#### [PROBLEM]
Where the data below has the string "model", return the whole line.

#### [MATERIAL FOR THIS EXERCISE]
- Opening Delimiter -
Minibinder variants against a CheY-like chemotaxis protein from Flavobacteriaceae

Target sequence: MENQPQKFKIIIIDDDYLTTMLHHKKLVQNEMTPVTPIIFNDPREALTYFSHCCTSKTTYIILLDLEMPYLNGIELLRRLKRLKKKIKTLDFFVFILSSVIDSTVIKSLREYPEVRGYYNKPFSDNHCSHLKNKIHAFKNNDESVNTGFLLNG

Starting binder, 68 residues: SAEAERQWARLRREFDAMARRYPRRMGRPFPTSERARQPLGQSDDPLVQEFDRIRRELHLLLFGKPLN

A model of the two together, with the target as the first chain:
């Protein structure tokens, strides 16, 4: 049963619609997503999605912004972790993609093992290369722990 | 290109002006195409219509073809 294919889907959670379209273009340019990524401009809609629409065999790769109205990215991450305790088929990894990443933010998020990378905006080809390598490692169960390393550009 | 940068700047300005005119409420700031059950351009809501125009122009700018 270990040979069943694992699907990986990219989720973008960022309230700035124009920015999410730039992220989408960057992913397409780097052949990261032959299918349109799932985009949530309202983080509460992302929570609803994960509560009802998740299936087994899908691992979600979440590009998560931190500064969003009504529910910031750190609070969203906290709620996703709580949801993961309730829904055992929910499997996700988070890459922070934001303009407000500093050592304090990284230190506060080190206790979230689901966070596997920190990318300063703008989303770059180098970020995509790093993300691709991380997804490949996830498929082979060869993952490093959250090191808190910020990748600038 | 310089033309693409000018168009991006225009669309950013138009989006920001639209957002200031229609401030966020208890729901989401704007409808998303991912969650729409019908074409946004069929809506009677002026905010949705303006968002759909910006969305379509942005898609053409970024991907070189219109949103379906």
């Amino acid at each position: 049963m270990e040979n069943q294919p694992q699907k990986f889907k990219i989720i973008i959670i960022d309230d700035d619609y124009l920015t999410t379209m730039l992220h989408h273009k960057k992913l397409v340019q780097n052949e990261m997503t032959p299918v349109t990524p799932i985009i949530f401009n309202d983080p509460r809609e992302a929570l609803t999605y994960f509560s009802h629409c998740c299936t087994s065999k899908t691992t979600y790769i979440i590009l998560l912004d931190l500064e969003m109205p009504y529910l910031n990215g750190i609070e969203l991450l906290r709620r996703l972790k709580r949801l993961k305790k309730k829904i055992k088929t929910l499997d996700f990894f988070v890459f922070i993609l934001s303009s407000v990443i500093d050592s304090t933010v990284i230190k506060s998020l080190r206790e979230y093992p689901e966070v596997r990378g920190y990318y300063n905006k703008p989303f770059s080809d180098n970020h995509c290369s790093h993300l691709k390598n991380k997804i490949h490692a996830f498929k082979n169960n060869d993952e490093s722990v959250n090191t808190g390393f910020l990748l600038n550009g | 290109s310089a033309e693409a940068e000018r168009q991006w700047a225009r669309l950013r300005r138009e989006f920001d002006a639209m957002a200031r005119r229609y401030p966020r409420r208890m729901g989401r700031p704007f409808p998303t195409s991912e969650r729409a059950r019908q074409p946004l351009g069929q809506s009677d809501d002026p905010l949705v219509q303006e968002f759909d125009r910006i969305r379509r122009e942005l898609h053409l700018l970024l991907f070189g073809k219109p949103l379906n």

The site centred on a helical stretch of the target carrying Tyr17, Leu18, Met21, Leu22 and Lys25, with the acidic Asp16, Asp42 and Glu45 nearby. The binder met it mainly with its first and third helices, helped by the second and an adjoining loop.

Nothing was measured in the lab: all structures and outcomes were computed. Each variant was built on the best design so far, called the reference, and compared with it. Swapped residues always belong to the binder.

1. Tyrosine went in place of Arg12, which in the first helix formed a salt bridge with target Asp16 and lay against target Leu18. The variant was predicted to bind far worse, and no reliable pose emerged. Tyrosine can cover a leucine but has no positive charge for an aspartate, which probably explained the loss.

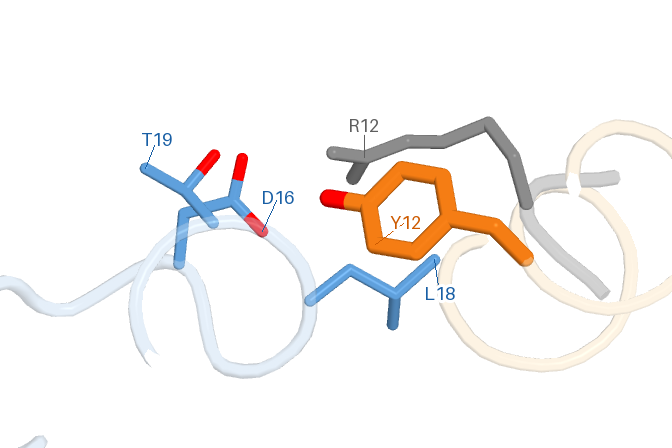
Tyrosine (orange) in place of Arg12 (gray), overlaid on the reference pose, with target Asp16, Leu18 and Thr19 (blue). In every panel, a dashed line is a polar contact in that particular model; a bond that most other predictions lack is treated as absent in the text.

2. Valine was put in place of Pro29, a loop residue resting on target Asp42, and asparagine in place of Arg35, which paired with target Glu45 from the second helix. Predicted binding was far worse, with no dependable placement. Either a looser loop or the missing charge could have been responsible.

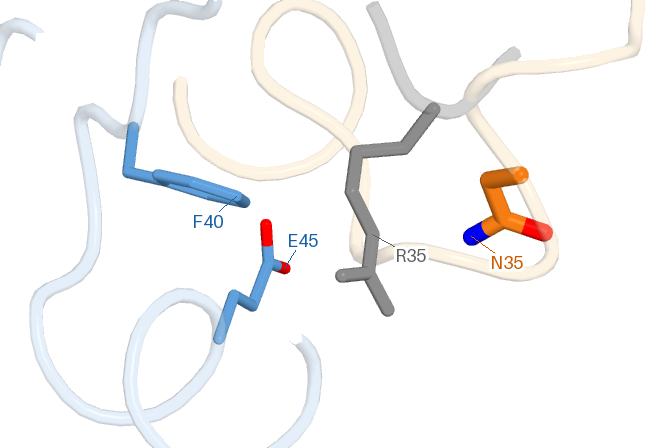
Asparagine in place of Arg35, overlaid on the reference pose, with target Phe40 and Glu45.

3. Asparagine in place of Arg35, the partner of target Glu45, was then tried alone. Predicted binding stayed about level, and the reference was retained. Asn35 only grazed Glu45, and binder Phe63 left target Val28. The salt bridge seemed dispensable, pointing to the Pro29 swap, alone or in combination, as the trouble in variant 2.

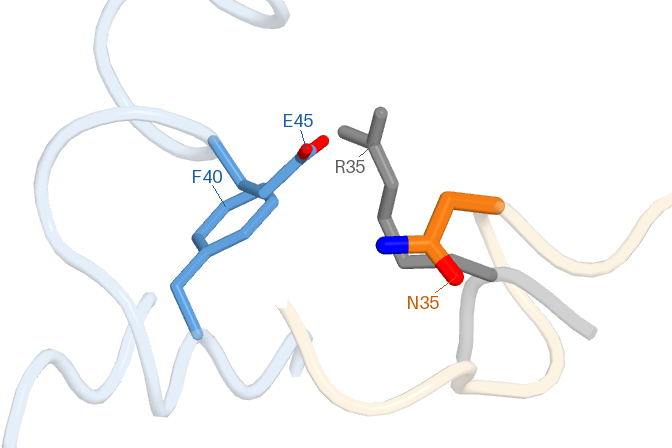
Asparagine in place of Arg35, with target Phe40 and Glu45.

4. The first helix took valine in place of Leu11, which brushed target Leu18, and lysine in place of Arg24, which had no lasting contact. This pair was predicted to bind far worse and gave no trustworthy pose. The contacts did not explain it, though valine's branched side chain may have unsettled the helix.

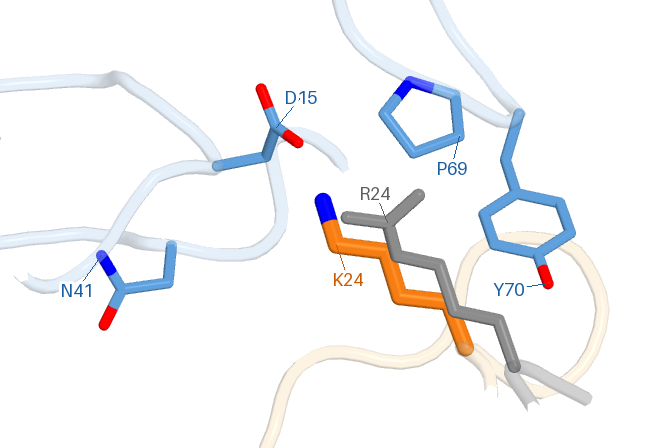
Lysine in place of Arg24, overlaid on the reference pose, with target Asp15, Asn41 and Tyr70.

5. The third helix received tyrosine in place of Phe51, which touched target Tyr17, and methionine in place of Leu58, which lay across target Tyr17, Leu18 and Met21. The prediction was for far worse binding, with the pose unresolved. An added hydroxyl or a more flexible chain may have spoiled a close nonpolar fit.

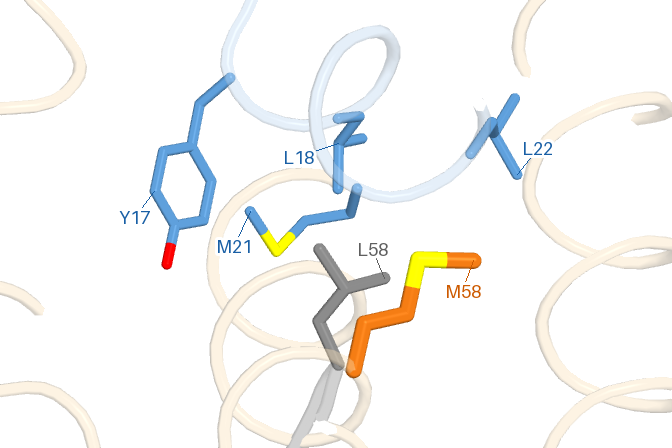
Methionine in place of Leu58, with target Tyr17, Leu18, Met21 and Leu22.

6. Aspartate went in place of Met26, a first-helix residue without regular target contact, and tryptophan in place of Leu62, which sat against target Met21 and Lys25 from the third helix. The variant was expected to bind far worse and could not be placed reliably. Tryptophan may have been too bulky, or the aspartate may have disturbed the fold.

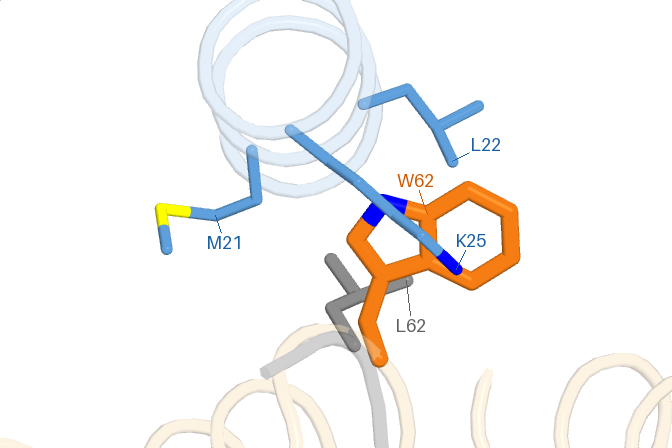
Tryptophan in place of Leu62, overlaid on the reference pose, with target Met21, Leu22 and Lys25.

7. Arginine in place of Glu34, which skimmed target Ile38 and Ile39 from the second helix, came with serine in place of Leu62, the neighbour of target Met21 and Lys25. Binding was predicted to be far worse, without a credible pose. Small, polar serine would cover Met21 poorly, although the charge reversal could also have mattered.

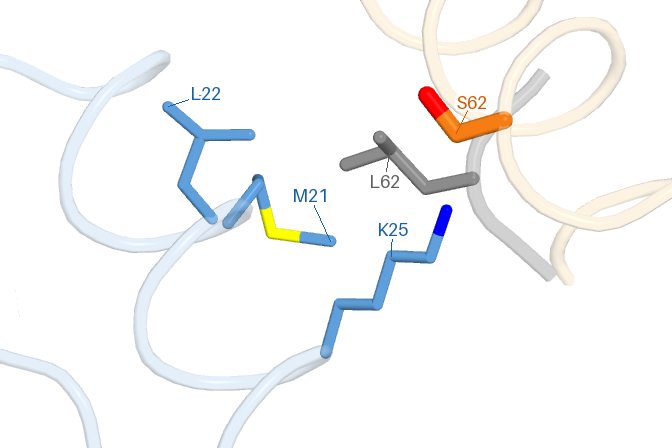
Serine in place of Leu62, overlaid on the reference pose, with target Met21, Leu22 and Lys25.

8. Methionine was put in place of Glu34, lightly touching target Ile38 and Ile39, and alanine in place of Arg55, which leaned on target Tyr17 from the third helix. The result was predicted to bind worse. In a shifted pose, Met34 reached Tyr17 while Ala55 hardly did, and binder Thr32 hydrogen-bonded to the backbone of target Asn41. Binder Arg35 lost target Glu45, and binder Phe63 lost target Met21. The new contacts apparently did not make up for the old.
- Closing Delimiter -
#### [ANSWER BOX]
A model of the two together, with the target as the first chain:
Tyrosine (orange) in place of Arg12 (gray), overlaid on the reference pose, with target Asp16, Leu18 and Thr19 (blue). In every panel, a dashed line is a polar contact in that particular model; a bond that most other predictions lack is treated as absent in the text.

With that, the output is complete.